» **Problem to solve**: Apart from the images, reproduce all of the data word for word.

» **Records supplied**:
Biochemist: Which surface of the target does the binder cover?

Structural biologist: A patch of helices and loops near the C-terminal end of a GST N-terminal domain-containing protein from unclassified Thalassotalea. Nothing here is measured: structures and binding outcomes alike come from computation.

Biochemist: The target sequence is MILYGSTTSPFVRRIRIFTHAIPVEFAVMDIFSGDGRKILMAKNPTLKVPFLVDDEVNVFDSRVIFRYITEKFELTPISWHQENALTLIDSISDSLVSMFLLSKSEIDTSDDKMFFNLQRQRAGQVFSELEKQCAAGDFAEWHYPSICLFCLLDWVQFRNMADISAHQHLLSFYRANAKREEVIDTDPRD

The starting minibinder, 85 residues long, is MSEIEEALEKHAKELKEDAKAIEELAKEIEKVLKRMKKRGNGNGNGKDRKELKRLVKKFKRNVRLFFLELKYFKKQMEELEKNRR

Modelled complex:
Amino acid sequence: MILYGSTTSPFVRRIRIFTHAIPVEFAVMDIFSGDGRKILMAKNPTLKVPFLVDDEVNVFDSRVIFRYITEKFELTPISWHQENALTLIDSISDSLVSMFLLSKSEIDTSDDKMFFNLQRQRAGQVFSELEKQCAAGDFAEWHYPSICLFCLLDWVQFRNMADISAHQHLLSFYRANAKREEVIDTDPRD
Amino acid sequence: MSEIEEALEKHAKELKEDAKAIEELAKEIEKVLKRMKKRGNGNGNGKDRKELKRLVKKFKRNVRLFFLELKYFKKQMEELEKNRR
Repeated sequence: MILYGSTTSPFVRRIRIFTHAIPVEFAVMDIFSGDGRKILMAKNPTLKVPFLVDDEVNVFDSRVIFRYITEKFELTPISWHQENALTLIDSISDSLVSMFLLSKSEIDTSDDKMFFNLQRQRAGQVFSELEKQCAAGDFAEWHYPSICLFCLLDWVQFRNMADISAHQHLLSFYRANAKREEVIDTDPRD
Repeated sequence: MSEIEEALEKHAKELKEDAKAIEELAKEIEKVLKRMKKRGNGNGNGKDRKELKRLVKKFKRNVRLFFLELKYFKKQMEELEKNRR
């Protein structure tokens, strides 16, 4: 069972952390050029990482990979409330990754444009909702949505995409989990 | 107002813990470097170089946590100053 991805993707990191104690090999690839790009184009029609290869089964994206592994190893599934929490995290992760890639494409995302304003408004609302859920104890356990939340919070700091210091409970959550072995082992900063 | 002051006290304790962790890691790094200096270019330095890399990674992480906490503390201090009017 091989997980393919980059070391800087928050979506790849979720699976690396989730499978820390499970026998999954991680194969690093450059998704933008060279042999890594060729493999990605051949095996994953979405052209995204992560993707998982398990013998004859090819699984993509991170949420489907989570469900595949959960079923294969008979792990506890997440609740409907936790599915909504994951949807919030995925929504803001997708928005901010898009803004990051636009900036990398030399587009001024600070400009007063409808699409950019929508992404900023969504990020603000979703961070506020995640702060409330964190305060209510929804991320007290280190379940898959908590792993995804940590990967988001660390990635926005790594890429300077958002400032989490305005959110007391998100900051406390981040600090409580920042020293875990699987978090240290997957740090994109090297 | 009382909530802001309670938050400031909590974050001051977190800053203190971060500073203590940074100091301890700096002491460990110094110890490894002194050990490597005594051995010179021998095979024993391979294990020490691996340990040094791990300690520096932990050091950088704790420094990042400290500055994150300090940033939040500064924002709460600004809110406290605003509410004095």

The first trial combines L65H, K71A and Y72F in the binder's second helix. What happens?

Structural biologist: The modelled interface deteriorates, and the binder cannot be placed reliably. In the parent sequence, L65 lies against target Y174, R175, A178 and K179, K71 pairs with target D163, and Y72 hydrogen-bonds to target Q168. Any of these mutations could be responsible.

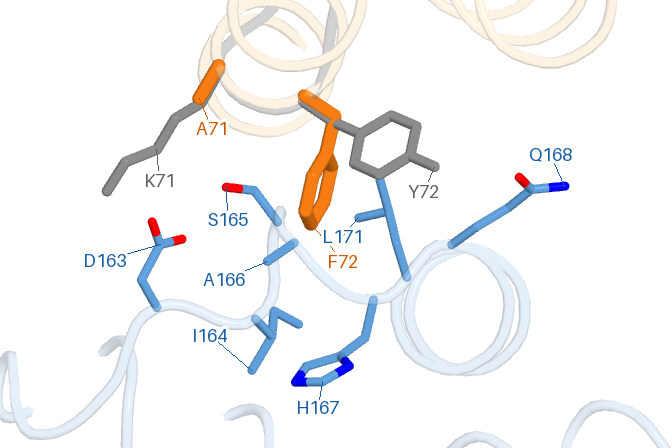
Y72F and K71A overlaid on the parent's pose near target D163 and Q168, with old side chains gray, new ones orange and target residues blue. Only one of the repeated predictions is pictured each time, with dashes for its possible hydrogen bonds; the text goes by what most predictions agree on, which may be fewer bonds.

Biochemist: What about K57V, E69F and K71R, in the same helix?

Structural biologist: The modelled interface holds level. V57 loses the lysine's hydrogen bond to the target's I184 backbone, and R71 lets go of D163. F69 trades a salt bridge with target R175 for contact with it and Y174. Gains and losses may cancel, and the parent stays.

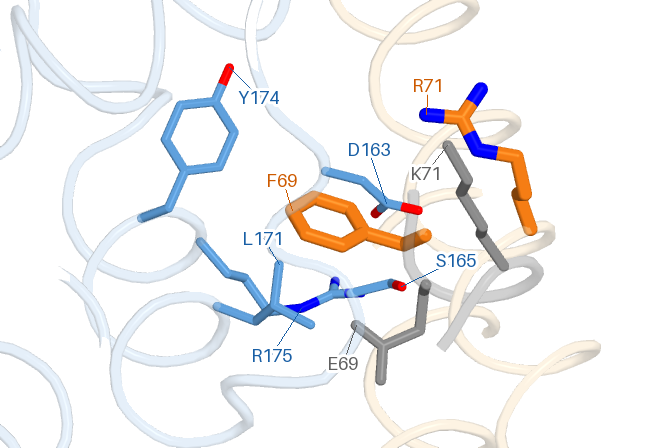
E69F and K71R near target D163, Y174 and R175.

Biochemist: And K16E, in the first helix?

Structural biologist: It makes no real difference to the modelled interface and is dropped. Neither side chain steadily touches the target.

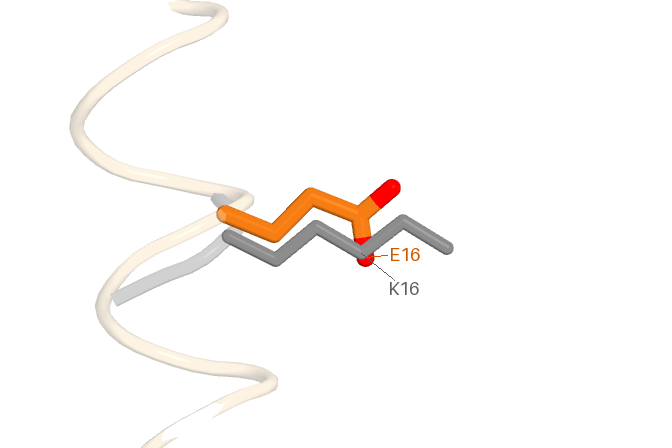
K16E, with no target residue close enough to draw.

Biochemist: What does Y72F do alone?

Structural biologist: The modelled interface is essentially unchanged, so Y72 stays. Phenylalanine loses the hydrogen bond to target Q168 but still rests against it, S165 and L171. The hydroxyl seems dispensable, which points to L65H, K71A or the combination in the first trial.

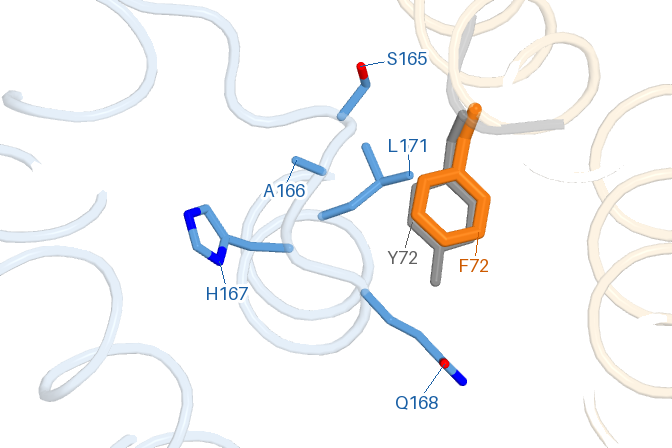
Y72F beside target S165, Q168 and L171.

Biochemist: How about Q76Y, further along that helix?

» **Answer for the task**:
Biochemist: Which surface of the target does the binder cover?

Structural biologist: A patch of helices and loops near the C-terminal end of a GST N-terminal domain-containing protein from unclassified Thalassotalea. Nothing here is measured: structures and binding outcomes alike come from computation.

Biochemist: The target sequence is MILYGSTTSPFVRRIRIFTHAIPVEFAVMDIFSGDGRKILMAKNPTLKVPFLVDDEVNVFDSRVIFRYITEKFELTPISWHQENALTLIDSISDSLVSMFLLSKSEIDTSDDKMFFNLQRQRAGQVFSELEKQCAAGDFAEWHYPSICLFCLLDWVQFRNMADISAHQHLLSFYRANAKREEVIDTDPRD

The starting minibinder, 85 residues long, is MSEIEEALEKHAKELKEDAKAIEELAKEIEKVLKRMKKRGNGNGNGKDRKELKRLVKKFKRNVRLFFLELKYFKKQMEELEKNRR

Modelled complex:
Amino acid sequence: MILYGSTTSPFVRRIRIFTHAIPVEFAVMDIFSGDGRKILMAKNPTLKVPFLVDDEVNVFDSRVIFRYITEKFELTPISWHQENALTLIDSISDSLVSMFLLSKSEIDTSDDKMFFNLQRQRAGQVFSELEKQCAAGDFAEWHYPSICLFCLLDWVQFRNMADISAHQHLLSFYRANAKREEVIDTDPRD
Amino acid sequence: MSEIEEALEKHAKELKEDAKAIEELAKEIEKVLKRMKKRGNGNGNGKDRKELKRLVKKFKRNVRLFFLELKYFKKQMEELEKNRR
Repeated sequence: MILYGSTTSPFVRRIRIFTHAIPVEFAVMDIFSGDGRKILMAKNPTLKVPFLVDDEVNVFDSRVIFRYITEKFELTPISWHQENALTLIDSISDSLVSMFLLSKSEIDTSDDKMFFNLQRQRAGQVFSELEKQCAAGDFAEWHYPSICLFCLLDWVQFRNMADISAHQHLLSFYRANAKREEVIDTDPRD
Repeated sequence: MSEIEEALEKHAKELKEDAKAIEELAKEIEKVLKRMKKRGNGNGNGKDRKELKRLVKKFKRNVRLFFLELKYFKKQMEELEKNRR
């Protein structure tokens, strides 16, 4: 069972952390050029990482990979409330990754444009909702949505995409989990 | 107002813990470097170089946590100053 991805993707990191104690090999690839790009184009029609290869089964994206592994190893599934929490995290992760890639494409995302304003408004609302859920104890356990939340919070700091210091409970959550072995082992900063 | 002051006290304790962790890691790094200096270019330095890399990674992480906490503390201090009017 091989997980393919980059070391800087928050979506790849979720699976690396989730499978820390499970026998999954991680194969690093450059998704933008060279042999890594060729493999990605051949095996994953979405052209995204992560993707998982398990013998004859090819699984993509991170949420489907989570469900595949959960079923294969008979792990506890997440609740409907936790599915909504994951949807919030995925929504803001997708928005901010898009803004990051636009900036990398030399587009001024600070400009007063409808699409950019929508992404900023969504990020603000979703961070506020995640702060409330964190305060209510929804991320007290280190379940898959908590792993995804940590990967988001660390990635926005790594890429300077958002400032989490305005959110007391998100900051406390981040600090409580920042020293875990699987978090240290997957740090994109090297 | 009382909530802001309670938050400031909590974050001051977190800053203190971060500073203590940074100091301890700096002491460990110094110890490894002194050990490597005594051995010179021998095979024993391979294990020490691996340990040094791990300690520096932990050091950088704790420094990042400290500055994150300090940033939040500064924002709460600004809110406290605003509410004095």

The first trial combines L65H, K71A and Y72F in the binder's second helix. What happens?

Structural biologist: The modelled interface deteriorates, and the binder cannot be placed reliably. In the parent sequence, L65 lies against target Y174, R175, A178 and K179, K71 pairs with target D163, and Y72 hydrogen-bonds to target Q168. Any of these mutations could be responsible.

Y72F and K71A overlaid on the parent's pose near target D163 and Q168, with old side chains gray, new ones orange and target residues blue. Only one of the repeated predictions is pictured each time, with dashes for its possible hydrogen bonds; the text goes by what most predictions agree on, which may be fewer bonds.

Biochemist: What about K57V, E69F and K71R, in the same helix?

Structural biologist: The modelled interface holds level. V57 loses the lysine's hydrogen bond to the target's I184 backbone, and R71 lets go of D163. F69 trades a salt bridge with target R175 for contact with it and Y174. Gains and losses may cancel, and the parent stays.

E69F and K71R near target D163, Y174 and R175.

Biochemist: And K16E, in the first helix?

Structural biologist: It makes no real difference to the modelled interface and is dropped. Neither side chain steadily touches the target.

K16E, with no target residue close enough to draw.

Biochemist: What does Y72F do alone?

Structural biologist: The modelled interface is essentially unchanged, so Y72 stays. Phenylalanine loses the hydrogen bond to target Q168 but still rests against it, S165 and L171. The hydroxyl seems dispensable, which points to L65H, K71A or the combination in the first trial.

Y72F beside target S165, Q168 and L171.

Biochemist: How about Q76Y, further along that helix?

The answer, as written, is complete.